When we set big, lofty goals for ourselves, it’s really easy to find ourselves at a plateau of sorts, where it feels like we’re spinning our wheels but not really heading upward towards our end target.

I’ll share two examples of this from my own life.

I’ve been working on a novel pretty consistently for the past three years. It’s basically the story of two married couples where the husband in one couple and the wife in another couple were in love much earlier in life but circumstances took them apart. It’s set in the late 1950s and early 1960s. I have been tossing around pieces of this for years in my mind and in Microsoft Word. I spend a lot of time doing background research to make sure the setting is right and so on. Some particular scenes from it are simply wonderful (I have an opening scene set on a rainy day that I just dearly love), but it is a very, very slow process figuring out how they all go together in a way that’s real to the characters. I’m simply at a plateau with this.

My wife and I are marching slowly towards paying off our home mortgage. We’re making our payments as big as we reasonably can, but it’s still painful to look at our account balances and see that the balance is falling ever so slowly. It’s a long, slow march without any strong sense of forward progress, no matter how hard we push.

It’s much like travelling toward a mountain far in the distance. We’re making progress, but the progress is so slow that we feel as though we’ve been running forever with nothing to show for it.

There are times when it’s tempting to just abandon the journey, to throw that novel-in-making in the trash, to stop focusing on paying off our mortgage and enjoy things now.
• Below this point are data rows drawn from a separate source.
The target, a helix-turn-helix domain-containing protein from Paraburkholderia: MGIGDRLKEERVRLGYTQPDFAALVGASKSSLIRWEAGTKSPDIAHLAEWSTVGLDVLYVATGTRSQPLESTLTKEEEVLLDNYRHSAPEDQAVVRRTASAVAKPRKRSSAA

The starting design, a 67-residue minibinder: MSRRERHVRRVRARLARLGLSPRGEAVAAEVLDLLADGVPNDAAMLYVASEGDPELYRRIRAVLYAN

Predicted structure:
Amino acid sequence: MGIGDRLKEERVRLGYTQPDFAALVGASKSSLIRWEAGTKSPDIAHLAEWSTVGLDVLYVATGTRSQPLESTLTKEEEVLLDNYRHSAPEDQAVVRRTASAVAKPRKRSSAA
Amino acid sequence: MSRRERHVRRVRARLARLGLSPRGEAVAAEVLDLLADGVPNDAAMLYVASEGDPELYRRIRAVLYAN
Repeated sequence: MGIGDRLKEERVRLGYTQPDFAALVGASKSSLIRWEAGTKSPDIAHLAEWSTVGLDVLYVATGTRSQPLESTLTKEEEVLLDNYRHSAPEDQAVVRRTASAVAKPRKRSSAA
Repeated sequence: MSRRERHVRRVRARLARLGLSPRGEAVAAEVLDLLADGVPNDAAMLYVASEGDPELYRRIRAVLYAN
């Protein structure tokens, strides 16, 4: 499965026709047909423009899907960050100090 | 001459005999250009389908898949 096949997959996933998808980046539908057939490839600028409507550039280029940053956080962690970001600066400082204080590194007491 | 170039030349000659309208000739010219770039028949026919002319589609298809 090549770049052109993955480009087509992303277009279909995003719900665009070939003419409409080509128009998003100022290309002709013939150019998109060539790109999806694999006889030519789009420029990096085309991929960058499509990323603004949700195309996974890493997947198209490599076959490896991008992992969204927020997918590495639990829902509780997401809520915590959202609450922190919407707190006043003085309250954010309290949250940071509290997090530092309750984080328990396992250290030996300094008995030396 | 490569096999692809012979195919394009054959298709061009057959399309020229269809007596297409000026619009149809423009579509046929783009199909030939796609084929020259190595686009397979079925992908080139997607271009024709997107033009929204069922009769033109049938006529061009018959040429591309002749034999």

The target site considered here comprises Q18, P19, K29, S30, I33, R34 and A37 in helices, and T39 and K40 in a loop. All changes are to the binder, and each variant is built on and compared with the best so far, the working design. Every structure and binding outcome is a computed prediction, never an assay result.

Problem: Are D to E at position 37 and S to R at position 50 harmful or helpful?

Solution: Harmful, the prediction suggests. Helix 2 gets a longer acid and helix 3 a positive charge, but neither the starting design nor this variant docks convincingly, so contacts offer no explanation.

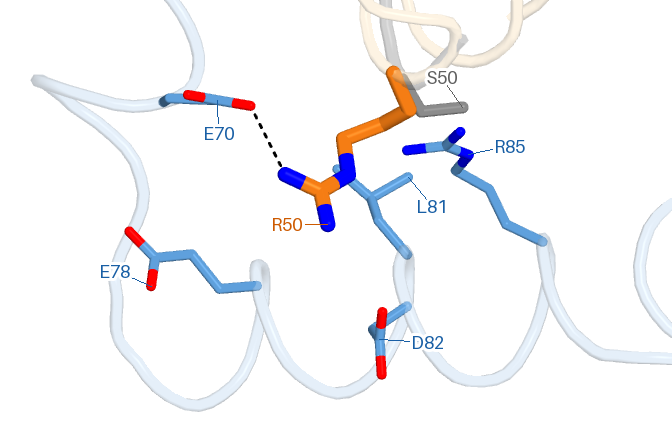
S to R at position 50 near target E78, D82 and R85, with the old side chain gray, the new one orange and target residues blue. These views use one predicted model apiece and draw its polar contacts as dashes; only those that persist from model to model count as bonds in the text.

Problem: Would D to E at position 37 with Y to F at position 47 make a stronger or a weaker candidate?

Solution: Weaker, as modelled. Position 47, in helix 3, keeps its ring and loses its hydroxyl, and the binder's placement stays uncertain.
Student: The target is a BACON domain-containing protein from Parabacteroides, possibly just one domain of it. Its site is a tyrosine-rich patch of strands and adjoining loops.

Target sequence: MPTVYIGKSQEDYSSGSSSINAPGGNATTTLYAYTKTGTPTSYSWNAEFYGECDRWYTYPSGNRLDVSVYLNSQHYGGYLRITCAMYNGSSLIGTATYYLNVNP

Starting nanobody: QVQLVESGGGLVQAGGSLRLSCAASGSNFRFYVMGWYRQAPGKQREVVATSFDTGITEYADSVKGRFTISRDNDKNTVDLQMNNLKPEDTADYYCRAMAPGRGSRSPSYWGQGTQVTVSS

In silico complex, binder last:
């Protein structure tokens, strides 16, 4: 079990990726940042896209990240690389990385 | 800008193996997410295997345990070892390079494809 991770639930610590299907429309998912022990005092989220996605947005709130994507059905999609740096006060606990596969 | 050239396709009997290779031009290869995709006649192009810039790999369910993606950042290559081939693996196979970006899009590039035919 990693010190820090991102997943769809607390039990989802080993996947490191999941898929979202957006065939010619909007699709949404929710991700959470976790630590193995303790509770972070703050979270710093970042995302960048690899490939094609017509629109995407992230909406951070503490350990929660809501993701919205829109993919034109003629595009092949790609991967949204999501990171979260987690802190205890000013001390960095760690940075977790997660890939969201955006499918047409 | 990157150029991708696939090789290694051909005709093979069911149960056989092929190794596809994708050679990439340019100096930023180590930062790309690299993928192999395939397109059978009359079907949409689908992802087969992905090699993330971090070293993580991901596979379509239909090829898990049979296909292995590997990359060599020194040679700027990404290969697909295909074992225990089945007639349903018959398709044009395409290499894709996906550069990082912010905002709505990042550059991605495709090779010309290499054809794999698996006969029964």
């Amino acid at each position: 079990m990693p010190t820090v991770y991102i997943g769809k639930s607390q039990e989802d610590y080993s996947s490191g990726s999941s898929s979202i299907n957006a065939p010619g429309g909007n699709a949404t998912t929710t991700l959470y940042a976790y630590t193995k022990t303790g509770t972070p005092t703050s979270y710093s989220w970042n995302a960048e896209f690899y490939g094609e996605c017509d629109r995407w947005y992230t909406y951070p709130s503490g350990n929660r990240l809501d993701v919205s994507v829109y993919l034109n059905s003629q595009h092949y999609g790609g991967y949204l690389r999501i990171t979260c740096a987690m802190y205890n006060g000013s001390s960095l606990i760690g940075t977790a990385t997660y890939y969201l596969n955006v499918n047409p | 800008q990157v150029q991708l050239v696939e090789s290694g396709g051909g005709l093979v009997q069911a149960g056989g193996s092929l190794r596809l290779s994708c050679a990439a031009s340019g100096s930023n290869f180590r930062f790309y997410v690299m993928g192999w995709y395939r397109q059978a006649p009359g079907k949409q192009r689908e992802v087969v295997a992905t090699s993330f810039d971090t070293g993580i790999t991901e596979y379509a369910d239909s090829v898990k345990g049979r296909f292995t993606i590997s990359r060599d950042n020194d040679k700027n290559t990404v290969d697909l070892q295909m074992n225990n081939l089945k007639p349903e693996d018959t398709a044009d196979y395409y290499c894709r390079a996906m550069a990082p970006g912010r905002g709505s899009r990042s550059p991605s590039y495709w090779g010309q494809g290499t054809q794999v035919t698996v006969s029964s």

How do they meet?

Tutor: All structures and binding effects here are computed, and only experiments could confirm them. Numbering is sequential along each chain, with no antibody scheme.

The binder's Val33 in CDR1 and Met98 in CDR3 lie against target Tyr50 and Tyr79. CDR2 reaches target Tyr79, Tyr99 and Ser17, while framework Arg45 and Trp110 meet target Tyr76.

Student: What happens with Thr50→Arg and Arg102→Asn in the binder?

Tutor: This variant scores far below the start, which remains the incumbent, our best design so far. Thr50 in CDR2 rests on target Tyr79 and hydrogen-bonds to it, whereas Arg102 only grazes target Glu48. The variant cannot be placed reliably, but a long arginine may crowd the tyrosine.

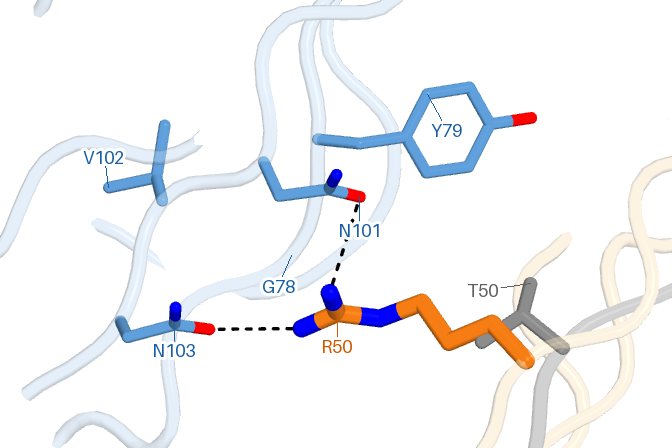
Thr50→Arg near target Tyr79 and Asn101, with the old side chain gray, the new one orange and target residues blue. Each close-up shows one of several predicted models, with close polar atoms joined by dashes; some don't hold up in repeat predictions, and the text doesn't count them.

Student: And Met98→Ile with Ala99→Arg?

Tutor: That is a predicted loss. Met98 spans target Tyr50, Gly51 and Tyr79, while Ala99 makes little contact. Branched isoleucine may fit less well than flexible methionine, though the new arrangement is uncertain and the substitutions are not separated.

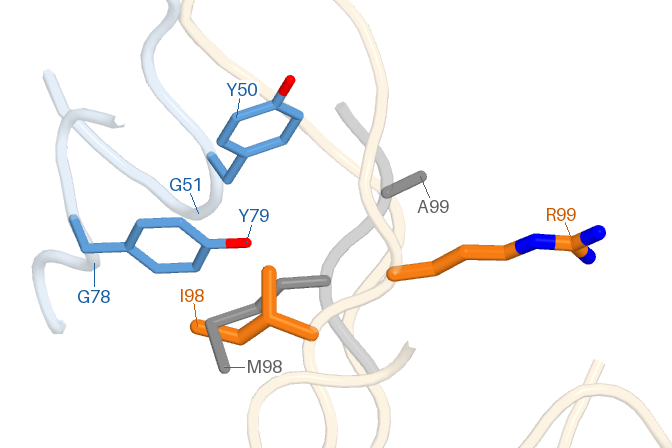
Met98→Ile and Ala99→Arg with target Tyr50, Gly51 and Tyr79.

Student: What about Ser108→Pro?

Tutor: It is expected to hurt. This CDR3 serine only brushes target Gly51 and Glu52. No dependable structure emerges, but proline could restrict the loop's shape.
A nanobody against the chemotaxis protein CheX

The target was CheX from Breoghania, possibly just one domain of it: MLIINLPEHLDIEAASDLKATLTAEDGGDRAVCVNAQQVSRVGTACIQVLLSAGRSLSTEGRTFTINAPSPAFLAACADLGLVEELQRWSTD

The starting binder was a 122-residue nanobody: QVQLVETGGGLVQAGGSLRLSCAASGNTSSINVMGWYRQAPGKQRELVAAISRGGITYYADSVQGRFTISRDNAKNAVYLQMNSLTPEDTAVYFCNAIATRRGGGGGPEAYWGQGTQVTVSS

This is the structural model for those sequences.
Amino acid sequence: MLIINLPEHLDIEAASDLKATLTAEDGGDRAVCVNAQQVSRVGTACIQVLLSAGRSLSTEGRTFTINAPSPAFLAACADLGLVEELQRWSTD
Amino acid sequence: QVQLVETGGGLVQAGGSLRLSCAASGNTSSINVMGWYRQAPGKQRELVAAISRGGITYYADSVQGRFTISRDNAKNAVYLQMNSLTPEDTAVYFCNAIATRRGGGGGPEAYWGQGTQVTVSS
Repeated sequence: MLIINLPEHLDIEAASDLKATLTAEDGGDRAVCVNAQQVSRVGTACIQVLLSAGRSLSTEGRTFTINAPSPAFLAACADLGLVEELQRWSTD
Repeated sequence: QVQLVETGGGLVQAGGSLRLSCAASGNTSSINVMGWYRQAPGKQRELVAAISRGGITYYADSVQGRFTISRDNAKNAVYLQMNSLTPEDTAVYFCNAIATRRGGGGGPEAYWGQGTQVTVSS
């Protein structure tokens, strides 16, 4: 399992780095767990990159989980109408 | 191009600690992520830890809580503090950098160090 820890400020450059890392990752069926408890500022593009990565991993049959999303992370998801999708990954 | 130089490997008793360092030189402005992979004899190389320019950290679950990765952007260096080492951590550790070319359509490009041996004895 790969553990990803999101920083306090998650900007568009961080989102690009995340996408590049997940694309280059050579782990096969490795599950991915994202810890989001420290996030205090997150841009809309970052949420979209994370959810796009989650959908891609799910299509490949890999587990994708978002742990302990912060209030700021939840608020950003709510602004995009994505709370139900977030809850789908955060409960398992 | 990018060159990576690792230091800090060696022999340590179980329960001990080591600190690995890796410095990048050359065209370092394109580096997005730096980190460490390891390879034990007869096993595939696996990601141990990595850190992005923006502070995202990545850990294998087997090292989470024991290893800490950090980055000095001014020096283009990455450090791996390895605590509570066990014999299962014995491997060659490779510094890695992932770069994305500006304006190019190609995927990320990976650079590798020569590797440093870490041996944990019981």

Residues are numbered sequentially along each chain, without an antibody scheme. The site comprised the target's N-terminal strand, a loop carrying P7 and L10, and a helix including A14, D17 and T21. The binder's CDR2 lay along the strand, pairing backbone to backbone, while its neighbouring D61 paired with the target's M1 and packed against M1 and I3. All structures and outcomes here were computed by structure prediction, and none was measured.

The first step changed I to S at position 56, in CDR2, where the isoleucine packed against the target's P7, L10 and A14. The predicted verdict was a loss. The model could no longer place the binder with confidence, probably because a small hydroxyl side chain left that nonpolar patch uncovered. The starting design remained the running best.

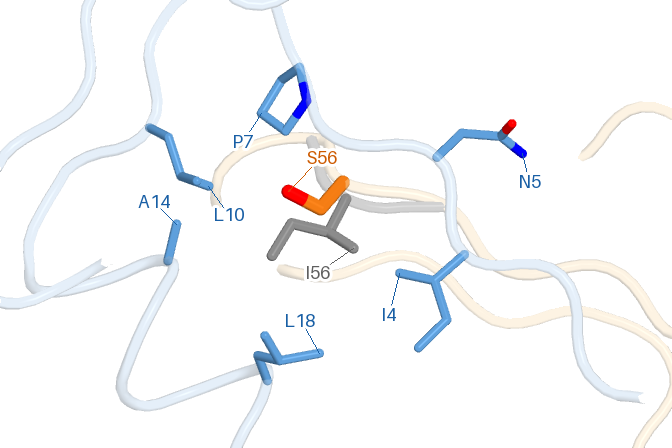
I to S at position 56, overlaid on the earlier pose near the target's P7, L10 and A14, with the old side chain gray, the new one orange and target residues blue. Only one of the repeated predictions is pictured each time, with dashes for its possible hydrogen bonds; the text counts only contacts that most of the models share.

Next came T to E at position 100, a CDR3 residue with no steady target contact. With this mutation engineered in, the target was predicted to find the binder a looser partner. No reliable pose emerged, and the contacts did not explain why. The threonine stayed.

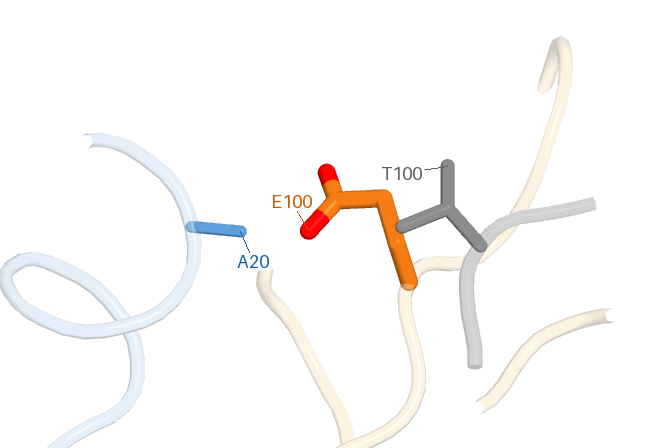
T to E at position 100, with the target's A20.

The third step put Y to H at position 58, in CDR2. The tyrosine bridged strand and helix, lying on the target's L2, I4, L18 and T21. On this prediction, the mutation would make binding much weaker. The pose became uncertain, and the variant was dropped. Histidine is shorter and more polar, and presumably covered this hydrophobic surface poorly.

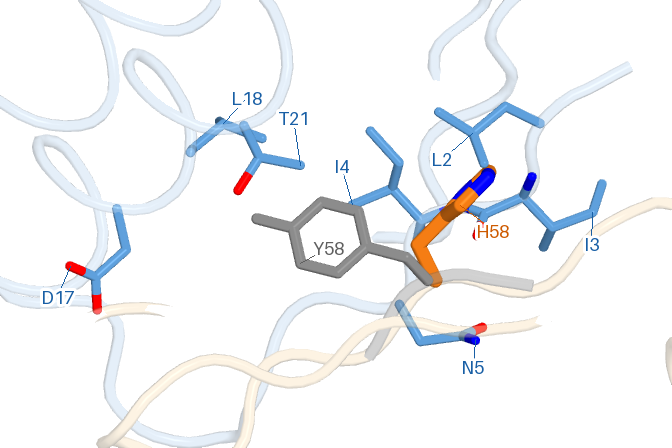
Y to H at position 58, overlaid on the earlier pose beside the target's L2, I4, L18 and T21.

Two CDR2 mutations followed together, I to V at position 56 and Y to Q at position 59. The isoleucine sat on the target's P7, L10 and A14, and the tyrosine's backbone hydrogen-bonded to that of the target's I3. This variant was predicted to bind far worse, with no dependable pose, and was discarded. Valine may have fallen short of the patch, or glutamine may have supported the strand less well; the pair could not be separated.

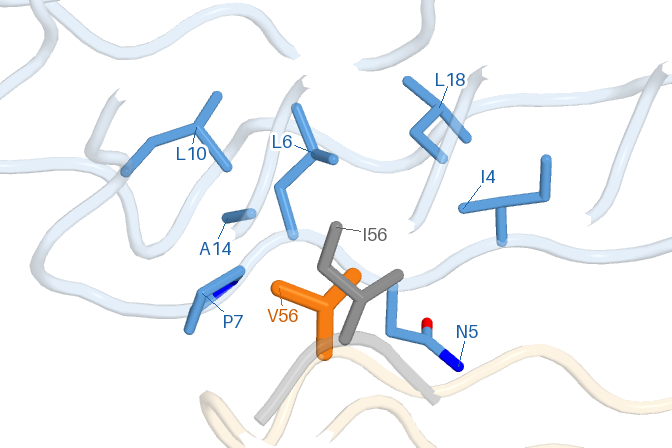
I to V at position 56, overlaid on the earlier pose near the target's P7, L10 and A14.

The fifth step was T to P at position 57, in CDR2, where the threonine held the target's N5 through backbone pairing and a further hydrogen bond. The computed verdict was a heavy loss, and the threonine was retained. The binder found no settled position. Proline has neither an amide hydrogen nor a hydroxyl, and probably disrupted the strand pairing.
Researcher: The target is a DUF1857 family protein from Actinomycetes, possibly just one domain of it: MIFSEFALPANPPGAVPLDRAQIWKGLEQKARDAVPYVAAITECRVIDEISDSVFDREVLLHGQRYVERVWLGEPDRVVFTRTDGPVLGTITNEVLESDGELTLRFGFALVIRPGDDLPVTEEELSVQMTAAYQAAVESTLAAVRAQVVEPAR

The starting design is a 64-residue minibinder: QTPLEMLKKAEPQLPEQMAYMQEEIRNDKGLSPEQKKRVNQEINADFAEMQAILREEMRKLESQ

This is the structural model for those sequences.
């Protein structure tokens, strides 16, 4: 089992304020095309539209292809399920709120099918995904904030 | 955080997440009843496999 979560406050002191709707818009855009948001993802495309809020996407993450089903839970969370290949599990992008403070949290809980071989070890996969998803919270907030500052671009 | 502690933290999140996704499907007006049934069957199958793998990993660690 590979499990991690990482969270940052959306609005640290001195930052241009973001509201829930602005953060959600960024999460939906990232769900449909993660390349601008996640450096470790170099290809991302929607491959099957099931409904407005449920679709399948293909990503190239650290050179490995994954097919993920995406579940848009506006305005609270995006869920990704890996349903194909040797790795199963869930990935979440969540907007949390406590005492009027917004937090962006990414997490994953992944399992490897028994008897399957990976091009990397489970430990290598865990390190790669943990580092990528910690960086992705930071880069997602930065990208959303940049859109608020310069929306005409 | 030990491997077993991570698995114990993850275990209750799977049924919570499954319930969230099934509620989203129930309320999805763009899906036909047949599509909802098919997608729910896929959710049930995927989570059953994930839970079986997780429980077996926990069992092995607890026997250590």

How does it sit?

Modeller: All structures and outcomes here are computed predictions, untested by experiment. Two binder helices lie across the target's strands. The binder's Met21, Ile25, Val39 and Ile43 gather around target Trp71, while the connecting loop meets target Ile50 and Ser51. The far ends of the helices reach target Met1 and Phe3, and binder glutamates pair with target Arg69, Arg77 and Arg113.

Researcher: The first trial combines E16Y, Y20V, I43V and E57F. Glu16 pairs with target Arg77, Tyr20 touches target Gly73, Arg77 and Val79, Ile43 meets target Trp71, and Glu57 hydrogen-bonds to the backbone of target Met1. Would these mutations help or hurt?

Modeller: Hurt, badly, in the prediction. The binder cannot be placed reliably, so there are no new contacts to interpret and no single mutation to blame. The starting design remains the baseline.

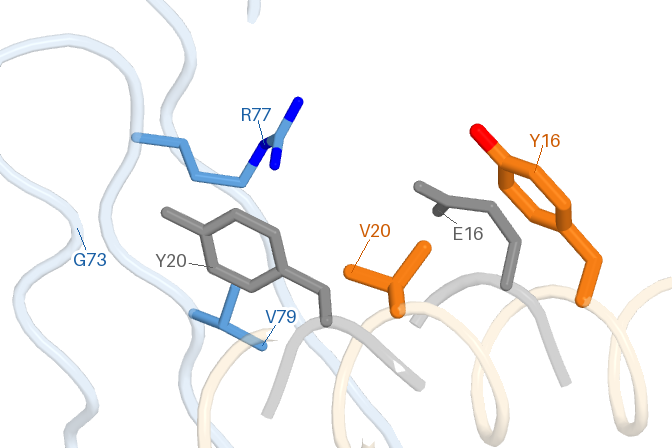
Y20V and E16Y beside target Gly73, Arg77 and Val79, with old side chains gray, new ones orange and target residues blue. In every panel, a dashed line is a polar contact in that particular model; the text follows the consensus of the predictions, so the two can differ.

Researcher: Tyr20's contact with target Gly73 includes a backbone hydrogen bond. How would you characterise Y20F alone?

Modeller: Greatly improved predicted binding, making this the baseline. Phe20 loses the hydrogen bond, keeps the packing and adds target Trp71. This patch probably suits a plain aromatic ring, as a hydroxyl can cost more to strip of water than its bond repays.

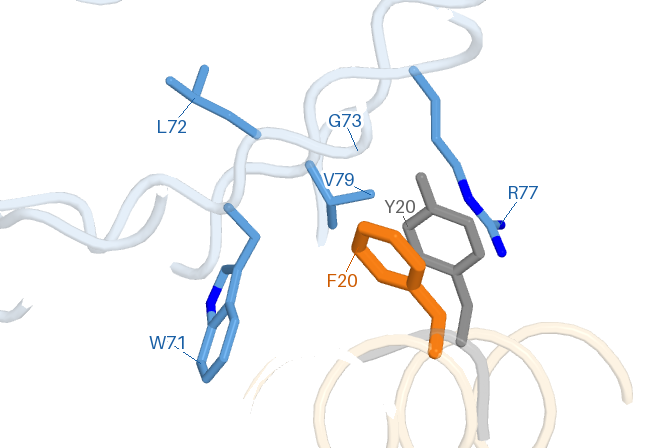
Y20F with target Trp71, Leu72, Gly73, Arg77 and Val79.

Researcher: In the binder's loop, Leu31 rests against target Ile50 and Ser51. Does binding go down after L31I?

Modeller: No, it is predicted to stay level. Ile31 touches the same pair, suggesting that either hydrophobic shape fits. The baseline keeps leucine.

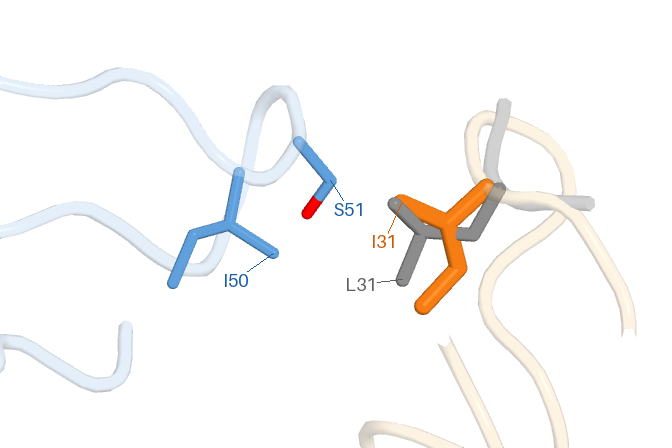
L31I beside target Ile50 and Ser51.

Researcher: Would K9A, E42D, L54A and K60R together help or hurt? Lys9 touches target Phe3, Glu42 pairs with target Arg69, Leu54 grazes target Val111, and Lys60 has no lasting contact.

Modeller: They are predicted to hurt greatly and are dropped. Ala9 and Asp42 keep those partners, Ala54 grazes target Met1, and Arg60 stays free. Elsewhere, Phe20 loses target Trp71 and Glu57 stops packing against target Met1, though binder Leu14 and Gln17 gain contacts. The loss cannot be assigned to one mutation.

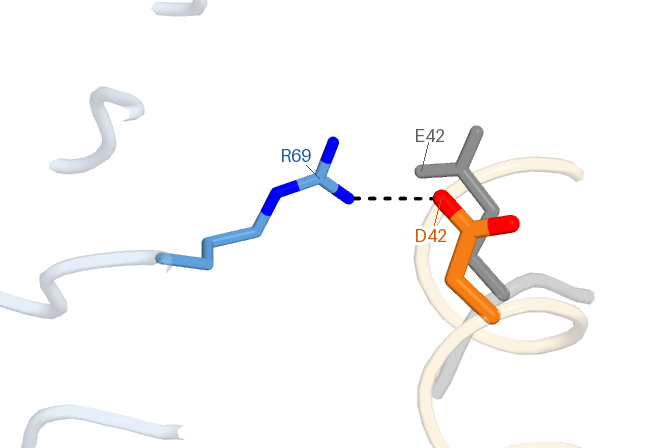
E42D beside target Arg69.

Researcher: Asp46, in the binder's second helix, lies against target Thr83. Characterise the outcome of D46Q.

Here are fourteen things we do to keep going on our long journeys. Perhaps they’ll help you to keep going on your own journeys.

1. Take a breather.
If a long term goal is no longer a positive burden for you, take a step back from that goal for a short while and substitute it with a short term goal that can give you the taste of success fairly quickly. Then, return to your large goal with a fresh “I can do it” mindset.

I can put aside that novel for a few weeks to work on a short story. I can stop the overpayment of our mortgage for six months and save up for a future replacement car (which we may need in five or so years). These smaller goals are important, plus our focus on them gives us the ability to re-energize for that big goal that we’ve plateaued on.

2. Reaffirm the destination.
Once upon a time, you may have been supremely confident in your decision to chase a particular goal. Over time, though, our life priorities change, and a goal that seemed to hit the bullseye of where we thought we were going in life no longer hits that target. Spend some time asking yourself whether this big goal really takes you to a place that you want to go. If it does, visualize that destination that you want so much; if it doesn’t, rethink your directions.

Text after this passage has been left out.